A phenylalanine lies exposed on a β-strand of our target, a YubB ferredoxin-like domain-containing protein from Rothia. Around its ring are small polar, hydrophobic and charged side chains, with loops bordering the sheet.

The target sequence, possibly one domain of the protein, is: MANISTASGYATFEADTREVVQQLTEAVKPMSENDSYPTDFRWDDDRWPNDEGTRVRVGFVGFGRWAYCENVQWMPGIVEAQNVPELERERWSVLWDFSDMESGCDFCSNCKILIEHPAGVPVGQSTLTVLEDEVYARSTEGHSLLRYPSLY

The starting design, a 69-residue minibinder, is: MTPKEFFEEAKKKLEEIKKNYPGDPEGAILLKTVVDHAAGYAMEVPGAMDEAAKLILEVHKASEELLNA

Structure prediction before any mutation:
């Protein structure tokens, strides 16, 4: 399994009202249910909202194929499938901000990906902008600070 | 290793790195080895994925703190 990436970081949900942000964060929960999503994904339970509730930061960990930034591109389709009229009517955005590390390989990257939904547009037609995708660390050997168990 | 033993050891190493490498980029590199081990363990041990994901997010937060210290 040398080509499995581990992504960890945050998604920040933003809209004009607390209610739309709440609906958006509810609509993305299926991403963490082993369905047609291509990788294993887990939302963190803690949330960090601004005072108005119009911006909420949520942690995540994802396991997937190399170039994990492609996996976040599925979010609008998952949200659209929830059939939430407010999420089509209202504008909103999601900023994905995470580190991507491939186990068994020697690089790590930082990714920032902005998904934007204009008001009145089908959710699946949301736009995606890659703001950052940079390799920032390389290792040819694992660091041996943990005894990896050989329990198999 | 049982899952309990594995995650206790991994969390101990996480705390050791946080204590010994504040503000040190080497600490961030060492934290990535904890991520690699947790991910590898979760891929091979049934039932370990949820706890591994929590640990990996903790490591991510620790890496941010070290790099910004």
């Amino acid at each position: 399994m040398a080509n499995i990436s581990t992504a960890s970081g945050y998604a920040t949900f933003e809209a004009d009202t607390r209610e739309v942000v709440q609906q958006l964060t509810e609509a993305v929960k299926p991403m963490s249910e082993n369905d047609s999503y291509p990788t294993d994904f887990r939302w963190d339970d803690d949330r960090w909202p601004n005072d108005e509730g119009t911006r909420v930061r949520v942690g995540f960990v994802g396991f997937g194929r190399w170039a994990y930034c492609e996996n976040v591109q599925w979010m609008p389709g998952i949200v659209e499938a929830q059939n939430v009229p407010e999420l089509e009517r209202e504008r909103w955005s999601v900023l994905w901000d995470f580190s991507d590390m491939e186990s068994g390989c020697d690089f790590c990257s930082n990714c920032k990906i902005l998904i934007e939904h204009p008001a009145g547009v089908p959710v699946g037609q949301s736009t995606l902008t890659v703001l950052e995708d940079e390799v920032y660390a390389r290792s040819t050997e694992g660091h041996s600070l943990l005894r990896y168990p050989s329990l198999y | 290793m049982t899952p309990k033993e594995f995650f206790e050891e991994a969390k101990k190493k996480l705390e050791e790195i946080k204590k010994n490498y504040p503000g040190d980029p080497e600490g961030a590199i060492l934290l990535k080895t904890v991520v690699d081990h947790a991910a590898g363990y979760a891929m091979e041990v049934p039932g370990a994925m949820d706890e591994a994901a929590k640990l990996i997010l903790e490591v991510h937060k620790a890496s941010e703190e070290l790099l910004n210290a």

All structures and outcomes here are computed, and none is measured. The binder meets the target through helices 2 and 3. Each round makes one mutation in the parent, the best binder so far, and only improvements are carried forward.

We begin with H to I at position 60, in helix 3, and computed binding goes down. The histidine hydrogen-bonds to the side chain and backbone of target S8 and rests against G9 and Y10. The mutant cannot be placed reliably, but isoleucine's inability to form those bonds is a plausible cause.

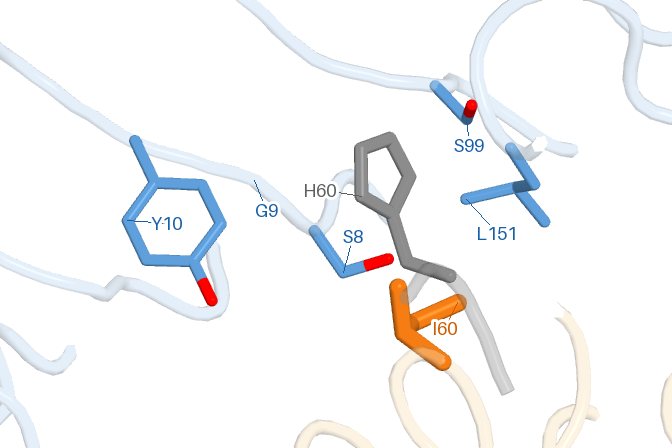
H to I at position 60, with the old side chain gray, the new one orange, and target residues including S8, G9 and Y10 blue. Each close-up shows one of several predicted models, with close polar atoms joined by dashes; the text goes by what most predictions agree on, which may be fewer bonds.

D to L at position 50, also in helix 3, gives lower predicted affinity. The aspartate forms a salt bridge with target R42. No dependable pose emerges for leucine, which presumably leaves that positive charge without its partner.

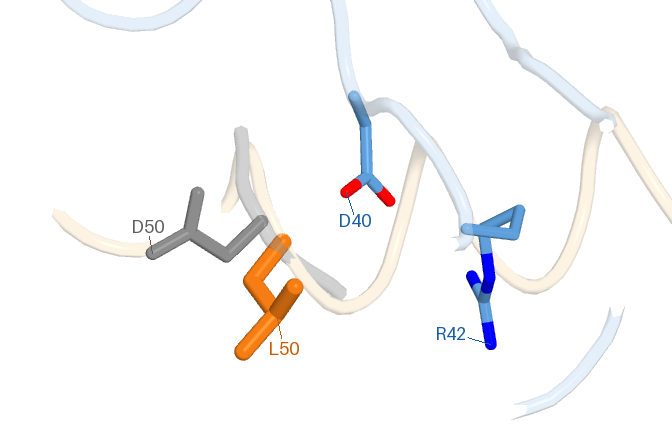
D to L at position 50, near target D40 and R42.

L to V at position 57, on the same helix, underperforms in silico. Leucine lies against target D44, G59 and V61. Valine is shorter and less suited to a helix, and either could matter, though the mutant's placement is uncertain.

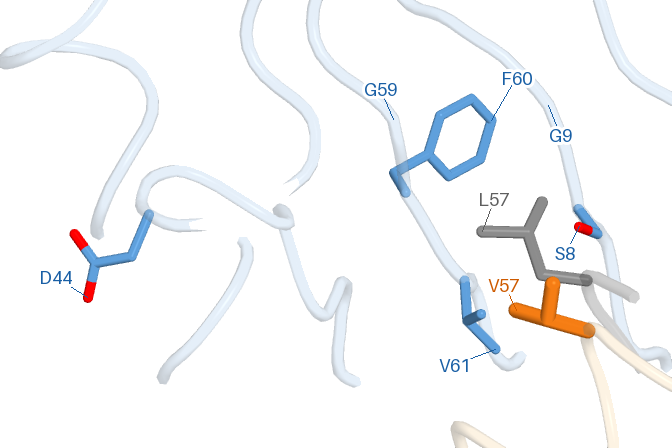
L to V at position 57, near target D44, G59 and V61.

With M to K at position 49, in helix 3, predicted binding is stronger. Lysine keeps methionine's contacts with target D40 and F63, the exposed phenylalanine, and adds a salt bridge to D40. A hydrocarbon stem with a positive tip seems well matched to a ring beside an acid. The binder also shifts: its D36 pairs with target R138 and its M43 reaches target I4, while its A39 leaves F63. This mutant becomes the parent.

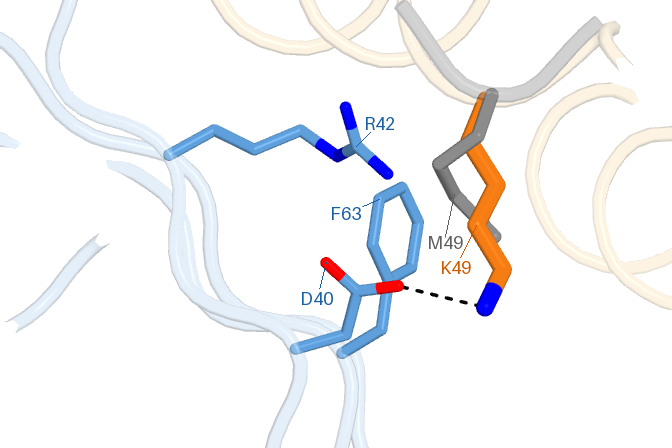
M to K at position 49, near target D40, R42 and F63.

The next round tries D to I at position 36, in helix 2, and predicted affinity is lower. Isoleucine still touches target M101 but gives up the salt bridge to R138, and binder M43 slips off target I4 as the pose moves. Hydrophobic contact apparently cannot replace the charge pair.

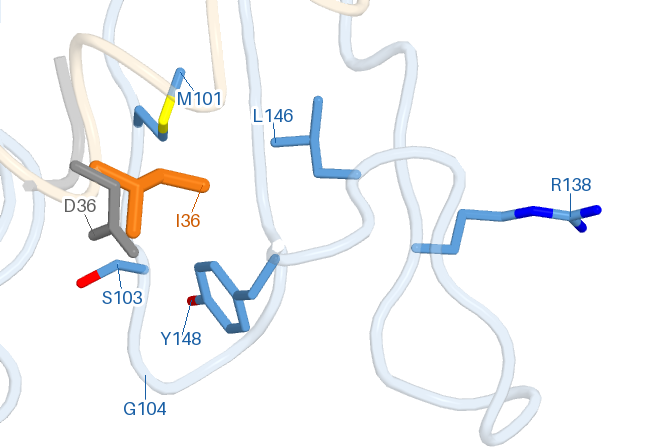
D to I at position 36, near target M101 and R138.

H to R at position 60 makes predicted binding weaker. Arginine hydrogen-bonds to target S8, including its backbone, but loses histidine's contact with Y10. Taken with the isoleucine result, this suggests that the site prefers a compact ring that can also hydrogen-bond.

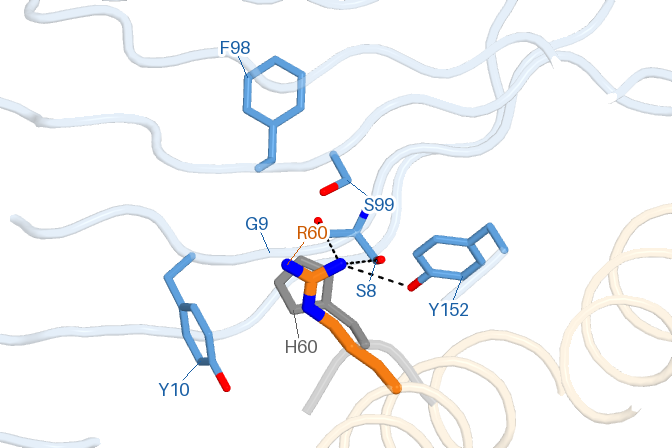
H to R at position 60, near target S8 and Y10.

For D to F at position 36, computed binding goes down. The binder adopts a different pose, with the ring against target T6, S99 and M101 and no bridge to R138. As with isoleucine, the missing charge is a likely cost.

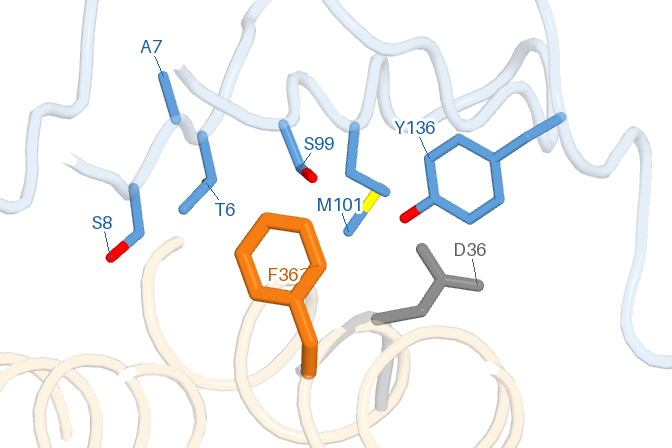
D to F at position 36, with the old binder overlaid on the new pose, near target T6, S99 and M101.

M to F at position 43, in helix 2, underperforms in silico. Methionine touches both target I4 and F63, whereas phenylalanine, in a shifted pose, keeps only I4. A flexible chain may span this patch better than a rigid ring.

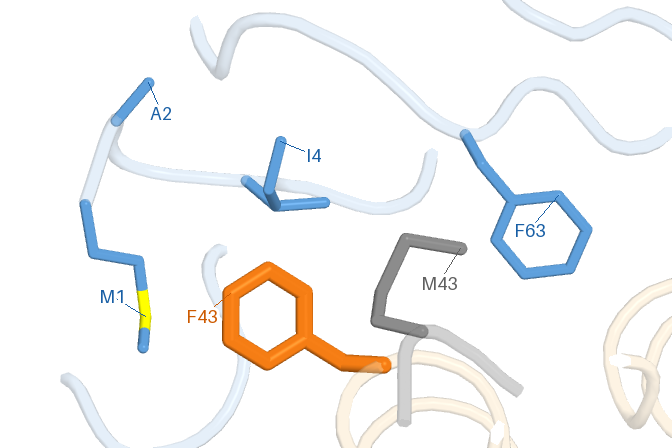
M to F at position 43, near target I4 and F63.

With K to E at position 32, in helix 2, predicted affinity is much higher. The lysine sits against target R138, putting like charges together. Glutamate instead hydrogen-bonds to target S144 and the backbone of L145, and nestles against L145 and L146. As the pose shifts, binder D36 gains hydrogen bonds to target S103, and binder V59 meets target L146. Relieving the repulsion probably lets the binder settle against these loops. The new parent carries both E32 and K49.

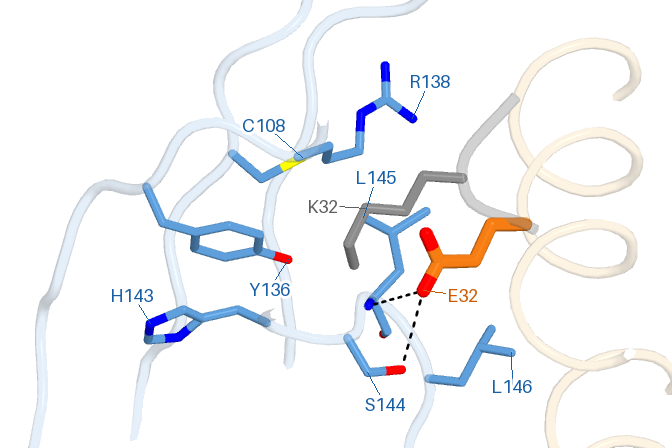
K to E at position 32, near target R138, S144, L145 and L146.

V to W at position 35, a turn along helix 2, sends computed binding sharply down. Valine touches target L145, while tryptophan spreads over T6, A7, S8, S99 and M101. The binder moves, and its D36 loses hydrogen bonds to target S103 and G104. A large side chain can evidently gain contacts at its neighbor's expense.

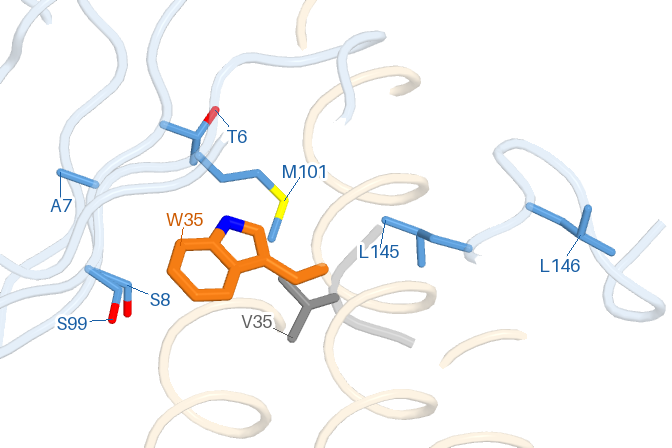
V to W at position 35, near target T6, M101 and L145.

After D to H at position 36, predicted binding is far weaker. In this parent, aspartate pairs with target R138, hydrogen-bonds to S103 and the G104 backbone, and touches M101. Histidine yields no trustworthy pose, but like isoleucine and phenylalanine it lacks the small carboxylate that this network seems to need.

****************************************

● **YOUR GOAL**
Among the records above, which lines hold the word "silico"? Copy each one.

● **REPLY**
L to V at position 57, on the same helix, underperforms in silico. Leucine lies against target D44, G59 and V61. Valine is shorter and less suited to a helix, and either could matter, though the mutant's placement is uncertain.
M to F at position 43, in helix 2, underperforms in silico. Methionine touches both target I4 and F63, whereas phenylalanine, in a shifted pose, keeps only I4. A flexible chain may span this patch better than a rigid ring.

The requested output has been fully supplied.